• **Problem requirements**
Copy every line of the data that includes the string "histidine".

START Given information

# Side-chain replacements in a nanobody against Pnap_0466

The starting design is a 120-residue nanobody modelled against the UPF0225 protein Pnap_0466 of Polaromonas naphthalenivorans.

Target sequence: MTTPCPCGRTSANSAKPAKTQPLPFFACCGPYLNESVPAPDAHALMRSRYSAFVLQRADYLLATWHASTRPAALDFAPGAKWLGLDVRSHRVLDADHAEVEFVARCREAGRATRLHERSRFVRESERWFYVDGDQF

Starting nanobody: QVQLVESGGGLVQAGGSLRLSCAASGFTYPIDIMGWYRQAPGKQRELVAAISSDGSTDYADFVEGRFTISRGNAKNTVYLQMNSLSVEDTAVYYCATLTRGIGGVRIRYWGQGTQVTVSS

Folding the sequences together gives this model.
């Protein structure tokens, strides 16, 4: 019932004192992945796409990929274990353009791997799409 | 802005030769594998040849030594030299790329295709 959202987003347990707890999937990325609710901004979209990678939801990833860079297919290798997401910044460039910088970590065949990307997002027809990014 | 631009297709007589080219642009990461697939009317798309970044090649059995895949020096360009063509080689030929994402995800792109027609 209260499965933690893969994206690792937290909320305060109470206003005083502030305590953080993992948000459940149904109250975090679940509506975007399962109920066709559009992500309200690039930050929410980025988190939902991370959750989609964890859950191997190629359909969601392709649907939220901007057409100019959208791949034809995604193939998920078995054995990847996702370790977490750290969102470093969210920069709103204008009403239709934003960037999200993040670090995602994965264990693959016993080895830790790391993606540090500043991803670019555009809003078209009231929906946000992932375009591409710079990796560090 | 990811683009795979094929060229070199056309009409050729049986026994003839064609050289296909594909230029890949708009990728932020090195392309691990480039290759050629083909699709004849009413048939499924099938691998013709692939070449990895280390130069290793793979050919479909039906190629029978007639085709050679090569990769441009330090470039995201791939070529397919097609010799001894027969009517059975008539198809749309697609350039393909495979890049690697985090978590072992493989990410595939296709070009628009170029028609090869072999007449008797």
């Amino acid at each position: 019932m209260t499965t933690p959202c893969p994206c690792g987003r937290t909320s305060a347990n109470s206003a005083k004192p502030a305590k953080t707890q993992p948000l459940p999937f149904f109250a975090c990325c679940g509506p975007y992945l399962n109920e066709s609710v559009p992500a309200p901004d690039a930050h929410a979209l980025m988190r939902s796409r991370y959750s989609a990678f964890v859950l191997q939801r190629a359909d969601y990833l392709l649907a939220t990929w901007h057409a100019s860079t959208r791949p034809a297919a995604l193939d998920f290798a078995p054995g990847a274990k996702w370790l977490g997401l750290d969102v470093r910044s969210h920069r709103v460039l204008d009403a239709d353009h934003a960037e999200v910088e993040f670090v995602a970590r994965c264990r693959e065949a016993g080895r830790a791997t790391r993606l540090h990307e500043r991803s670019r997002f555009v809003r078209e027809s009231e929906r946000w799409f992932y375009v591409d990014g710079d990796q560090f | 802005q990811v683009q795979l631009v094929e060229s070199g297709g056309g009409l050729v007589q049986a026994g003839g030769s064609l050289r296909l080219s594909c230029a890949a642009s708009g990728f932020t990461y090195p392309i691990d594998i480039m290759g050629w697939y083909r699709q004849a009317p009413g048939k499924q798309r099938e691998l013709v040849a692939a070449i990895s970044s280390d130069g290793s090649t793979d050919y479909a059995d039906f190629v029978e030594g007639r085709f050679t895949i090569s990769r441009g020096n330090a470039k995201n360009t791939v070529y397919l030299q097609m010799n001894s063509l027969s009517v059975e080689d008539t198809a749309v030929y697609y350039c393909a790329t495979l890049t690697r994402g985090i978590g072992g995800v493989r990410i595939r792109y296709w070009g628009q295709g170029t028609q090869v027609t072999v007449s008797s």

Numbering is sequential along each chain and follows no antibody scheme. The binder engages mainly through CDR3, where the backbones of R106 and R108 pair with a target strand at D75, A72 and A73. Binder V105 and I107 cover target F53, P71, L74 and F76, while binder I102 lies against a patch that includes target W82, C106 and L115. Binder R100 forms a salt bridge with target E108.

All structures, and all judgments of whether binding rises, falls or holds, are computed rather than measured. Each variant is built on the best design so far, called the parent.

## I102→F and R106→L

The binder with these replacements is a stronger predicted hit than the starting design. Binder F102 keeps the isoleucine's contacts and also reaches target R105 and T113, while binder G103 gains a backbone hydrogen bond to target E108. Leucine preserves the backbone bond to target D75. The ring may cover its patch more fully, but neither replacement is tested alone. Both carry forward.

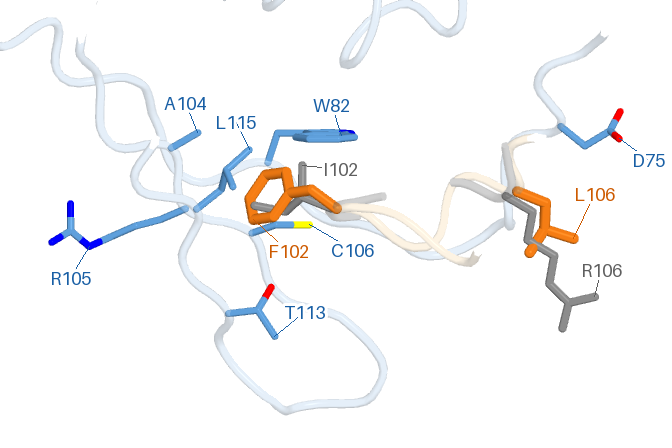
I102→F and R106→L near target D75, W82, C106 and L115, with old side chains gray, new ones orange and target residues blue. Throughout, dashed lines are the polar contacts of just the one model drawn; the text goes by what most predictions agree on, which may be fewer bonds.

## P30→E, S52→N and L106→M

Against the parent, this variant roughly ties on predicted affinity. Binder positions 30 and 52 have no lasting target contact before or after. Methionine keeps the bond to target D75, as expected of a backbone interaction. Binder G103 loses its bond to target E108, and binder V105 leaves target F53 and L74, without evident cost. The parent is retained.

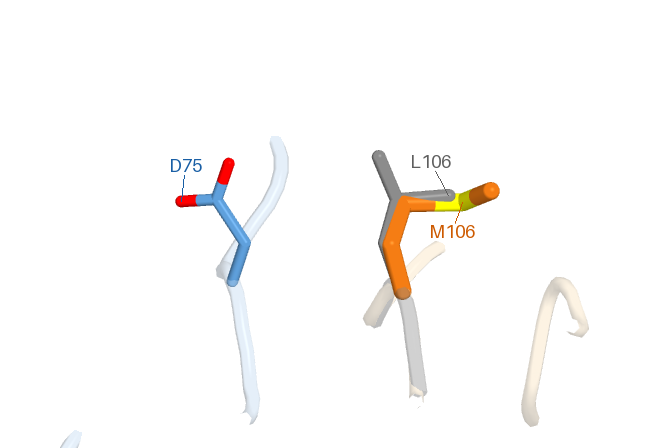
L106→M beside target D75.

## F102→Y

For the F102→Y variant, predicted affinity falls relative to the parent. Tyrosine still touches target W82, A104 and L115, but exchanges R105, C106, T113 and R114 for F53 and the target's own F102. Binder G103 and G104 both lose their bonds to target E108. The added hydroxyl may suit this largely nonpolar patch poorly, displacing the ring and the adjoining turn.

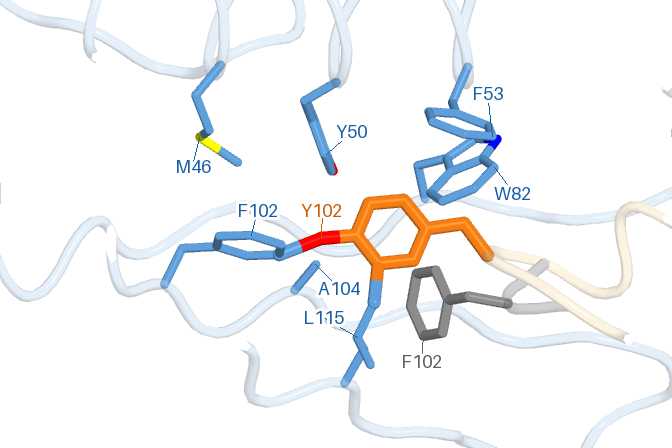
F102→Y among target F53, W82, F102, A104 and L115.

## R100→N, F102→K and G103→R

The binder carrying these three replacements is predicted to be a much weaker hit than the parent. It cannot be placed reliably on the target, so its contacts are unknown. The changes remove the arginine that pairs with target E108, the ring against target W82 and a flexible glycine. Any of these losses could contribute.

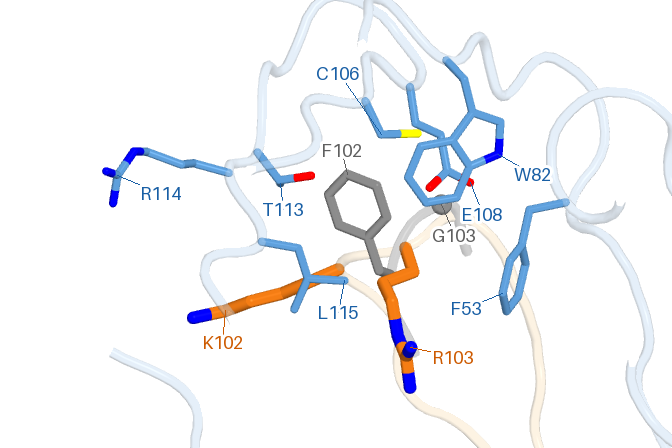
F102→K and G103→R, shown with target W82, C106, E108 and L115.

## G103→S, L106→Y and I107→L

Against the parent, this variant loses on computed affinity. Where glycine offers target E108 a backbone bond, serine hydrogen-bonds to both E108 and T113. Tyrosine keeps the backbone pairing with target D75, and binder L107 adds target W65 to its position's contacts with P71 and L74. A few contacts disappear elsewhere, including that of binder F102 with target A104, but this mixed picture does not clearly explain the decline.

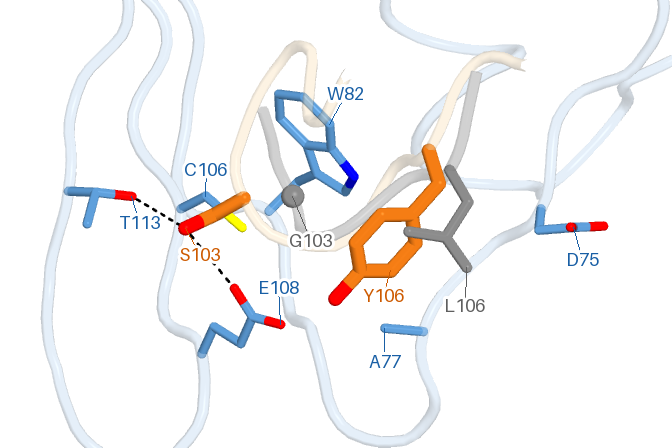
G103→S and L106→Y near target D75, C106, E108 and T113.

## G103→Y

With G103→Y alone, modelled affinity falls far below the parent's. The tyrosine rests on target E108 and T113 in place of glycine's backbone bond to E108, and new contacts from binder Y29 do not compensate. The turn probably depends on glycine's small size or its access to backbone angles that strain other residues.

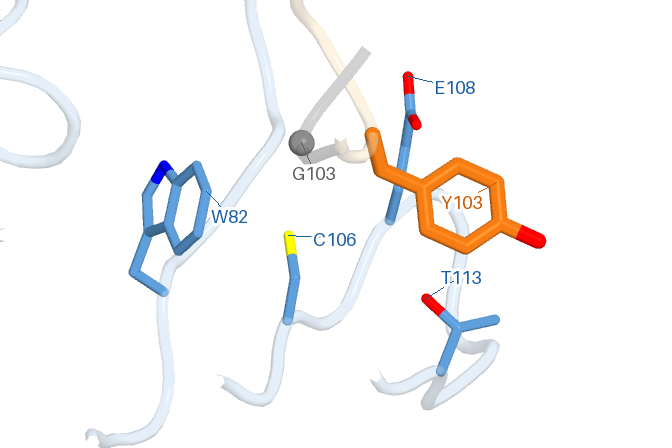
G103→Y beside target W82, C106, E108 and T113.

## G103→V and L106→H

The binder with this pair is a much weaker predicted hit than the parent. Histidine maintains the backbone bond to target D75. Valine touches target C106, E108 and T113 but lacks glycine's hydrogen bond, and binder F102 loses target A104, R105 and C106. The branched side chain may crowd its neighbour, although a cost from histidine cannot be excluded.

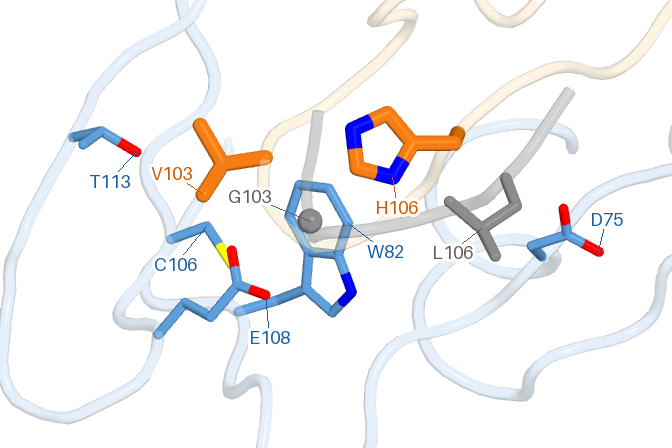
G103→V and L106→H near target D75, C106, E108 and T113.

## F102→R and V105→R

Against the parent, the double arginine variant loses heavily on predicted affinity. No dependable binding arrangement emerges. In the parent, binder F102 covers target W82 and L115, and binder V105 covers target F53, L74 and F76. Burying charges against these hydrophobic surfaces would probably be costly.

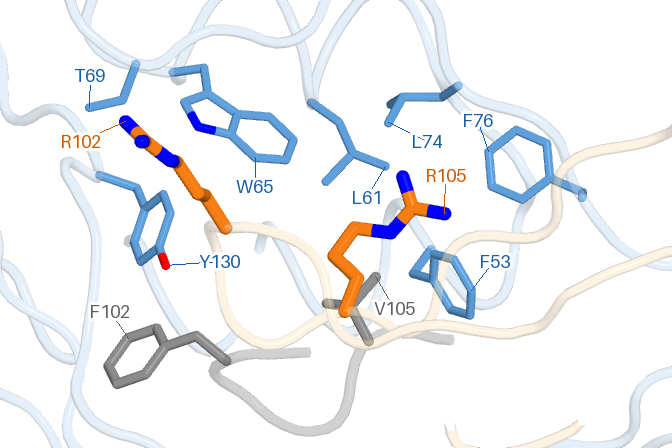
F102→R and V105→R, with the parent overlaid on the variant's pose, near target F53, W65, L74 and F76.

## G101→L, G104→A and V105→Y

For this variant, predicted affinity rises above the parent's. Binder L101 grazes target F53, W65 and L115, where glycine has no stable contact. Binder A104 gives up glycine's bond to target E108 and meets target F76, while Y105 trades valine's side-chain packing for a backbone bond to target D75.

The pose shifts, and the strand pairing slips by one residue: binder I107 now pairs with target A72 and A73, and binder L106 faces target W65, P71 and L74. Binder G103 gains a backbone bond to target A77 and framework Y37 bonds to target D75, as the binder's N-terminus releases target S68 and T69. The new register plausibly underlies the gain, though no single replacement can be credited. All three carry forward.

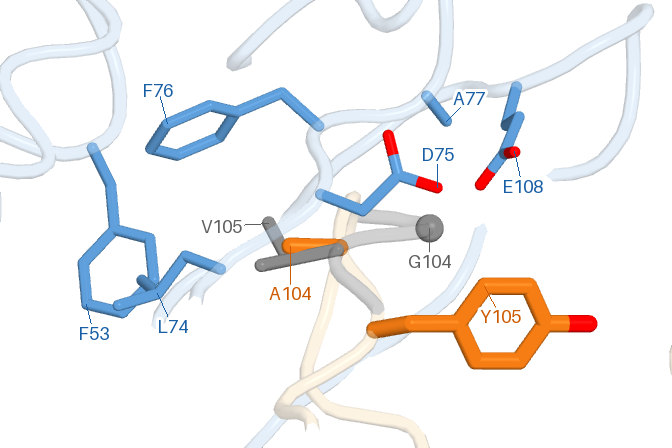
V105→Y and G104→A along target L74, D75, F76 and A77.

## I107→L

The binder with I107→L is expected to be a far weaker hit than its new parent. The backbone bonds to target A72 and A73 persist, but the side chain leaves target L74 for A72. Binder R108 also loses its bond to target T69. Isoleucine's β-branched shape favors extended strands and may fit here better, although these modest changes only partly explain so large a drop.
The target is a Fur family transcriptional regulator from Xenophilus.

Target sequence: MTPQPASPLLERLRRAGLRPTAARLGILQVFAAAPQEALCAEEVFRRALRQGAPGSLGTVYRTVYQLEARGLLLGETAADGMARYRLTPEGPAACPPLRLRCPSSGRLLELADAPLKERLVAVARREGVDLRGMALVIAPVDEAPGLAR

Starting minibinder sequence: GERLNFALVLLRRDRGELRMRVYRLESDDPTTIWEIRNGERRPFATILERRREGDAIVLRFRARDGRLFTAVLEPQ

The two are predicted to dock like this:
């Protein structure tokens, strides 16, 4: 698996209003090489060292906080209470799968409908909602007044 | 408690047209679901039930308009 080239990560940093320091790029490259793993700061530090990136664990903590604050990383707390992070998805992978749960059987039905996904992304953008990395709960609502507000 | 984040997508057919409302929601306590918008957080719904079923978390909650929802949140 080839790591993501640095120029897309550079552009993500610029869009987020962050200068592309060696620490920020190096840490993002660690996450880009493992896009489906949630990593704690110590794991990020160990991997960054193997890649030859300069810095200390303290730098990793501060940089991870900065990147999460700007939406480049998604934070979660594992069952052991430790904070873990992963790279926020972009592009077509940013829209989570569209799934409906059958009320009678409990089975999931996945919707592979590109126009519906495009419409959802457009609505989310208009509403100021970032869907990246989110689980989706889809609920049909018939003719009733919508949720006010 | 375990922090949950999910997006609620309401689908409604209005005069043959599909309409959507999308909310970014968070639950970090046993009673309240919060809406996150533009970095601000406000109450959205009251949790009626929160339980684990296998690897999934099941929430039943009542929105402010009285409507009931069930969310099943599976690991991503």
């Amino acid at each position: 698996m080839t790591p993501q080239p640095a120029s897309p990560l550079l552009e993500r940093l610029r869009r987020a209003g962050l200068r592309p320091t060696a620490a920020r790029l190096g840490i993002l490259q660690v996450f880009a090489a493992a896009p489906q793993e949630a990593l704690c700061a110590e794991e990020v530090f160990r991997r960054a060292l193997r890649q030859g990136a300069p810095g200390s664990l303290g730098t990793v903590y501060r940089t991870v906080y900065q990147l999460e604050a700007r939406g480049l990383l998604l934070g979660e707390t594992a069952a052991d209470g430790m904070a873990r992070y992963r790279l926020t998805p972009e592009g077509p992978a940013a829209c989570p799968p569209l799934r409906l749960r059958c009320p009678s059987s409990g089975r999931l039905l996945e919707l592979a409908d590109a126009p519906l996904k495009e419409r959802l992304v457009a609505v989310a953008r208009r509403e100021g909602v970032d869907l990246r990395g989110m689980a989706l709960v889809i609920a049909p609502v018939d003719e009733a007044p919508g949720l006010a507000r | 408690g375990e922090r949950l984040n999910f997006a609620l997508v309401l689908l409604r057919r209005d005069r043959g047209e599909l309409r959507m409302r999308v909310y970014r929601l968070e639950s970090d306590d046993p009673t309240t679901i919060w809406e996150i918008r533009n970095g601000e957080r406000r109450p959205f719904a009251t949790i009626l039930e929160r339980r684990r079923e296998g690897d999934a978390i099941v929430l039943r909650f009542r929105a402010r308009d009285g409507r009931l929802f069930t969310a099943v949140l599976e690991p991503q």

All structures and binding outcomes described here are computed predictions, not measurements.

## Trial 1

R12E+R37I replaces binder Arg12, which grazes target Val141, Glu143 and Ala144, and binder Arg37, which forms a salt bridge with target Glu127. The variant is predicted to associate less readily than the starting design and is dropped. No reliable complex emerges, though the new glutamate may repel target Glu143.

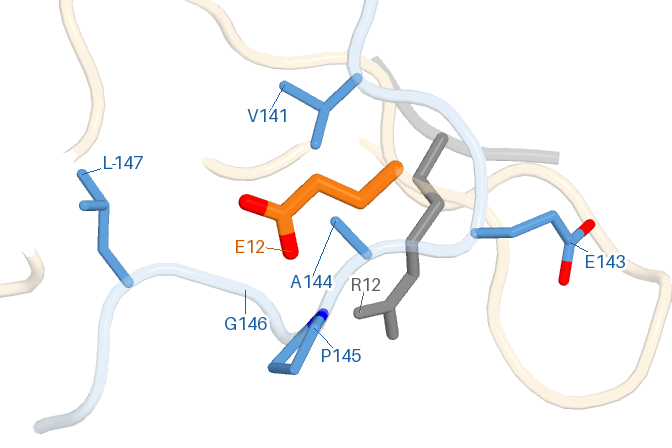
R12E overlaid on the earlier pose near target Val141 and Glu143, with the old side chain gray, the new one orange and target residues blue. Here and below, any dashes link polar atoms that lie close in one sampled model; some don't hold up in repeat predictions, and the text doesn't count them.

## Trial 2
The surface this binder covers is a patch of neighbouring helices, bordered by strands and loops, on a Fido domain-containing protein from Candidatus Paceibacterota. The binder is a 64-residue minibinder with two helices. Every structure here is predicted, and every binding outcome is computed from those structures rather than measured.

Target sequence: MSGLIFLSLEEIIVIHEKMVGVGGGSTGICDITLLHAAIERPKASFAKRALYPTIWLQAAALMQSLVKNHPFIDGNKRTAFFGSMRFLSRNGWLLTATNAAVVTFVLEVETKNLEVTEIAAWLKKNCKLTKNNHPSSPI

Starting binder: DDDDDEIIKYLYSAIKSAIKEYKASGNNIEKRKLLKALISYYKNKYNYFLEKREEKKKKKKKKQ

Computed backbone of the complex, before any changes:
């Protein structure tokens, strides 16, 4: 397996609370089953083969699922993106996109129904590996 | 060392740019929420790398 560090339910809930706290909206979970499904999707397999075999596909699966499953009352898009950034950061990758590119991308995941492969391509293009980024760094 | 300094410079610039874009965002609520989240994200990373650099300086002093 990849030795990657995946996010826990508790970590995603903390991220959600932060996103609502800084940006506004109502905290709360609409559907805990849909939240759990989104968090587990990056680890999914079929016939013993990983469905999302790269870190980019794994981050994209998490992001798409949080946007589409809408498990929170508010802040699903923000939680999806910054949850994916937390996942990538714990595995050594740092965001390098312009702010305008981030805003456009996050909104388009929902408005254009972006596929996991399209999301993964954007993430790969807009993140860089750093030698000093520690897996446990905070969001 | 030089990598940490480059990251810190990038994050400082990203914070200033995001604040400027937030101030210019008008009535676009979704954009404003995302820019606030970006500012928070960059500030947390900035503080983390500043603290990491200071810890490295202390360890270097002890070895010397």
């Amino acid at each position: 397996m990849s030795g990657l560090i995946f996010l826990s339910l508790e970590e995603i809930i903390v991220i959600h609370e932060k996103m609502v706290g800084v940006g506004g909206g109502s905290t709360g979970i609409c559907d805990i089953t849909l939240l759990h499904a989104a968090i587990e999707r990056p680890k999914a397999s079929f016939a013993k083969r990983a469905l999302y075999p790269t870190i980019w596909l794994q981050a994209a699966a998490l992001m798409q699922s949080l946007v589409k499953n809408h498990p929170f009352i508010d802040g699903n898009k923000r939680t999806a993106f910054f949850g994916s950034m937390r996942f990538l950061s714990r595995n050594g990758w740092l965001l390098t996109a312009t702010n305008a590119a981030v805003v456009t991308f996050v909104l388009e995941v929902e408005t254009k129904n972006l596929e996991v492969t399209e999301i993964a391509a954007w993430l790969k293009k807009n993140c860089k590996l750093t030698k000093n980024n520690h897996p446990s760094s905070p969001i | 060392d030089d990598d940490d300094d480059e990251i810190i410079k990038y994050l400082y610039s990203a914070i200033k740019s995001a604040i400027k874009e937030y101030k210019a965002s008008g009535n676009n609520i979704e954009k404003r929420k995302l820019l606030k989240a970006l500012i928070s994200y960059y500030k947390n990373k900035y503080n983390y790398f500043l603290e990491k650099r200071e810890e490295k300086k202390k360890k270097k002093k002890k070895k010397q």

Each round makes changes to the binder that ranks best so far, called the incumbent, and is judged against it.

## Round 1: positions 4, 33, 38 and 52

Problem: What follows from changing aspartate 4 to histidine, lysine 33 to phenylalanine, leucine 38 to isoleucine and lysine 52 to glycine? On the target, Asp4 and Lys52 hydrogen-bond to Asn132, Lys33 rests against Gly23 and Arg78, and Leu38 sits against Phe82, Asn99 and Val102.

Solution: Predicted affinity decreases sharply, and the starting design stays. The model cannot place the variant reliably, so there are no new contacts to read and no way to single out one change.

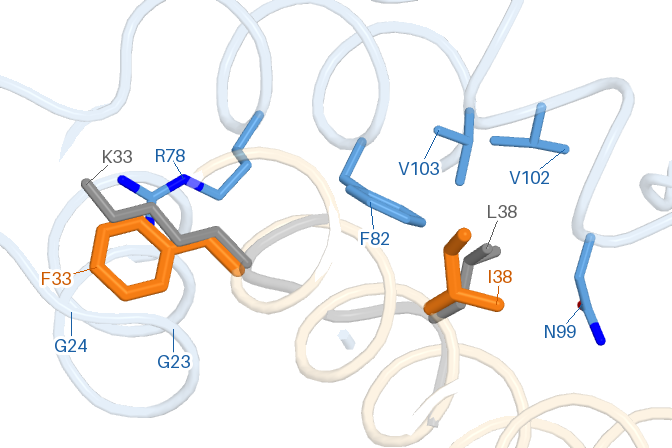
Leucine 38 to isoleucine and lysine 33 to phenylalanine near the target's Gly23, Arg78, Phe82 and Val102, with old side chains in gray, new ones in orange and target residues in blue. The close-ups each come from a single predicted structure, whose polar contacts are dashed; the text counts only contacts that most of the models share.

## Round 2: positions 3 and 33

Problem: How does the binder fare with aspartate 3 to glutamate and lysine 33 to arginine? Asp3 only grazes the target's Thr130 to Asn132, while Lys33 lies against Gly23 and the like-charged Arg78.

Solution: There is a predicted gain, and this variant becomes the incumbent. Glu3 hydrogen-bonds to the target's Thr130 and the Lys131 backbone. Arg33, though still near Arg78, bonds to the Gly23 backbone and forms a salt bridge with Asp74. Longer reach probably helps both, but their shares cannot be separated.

END Given information

• **Answer for this exercise**
The binder with this pair is a much weaker predicted hit than the parent. Histidine maintains the backbone bond to target D75. Valine touches target C106, E108 and T113 but lacks glycine's hydrogen bond, and binder F102 loses target A104, R105 and C106. The branched side chain may crowd its neighbour, although a cost from histidine cannot be excluded.
Problem: What follows from changing aspartate 4 to histidine, lysine 33 to phenylalanine, leucine 38 to isoleucine and lysine 52 to glycine? On the target, Asp4 and Lys52 hydrogen-bond to Asn132, Lys33 rests against Gly23 and Arg78, and Leu38 sits against Phe82, Asn99 and Val102.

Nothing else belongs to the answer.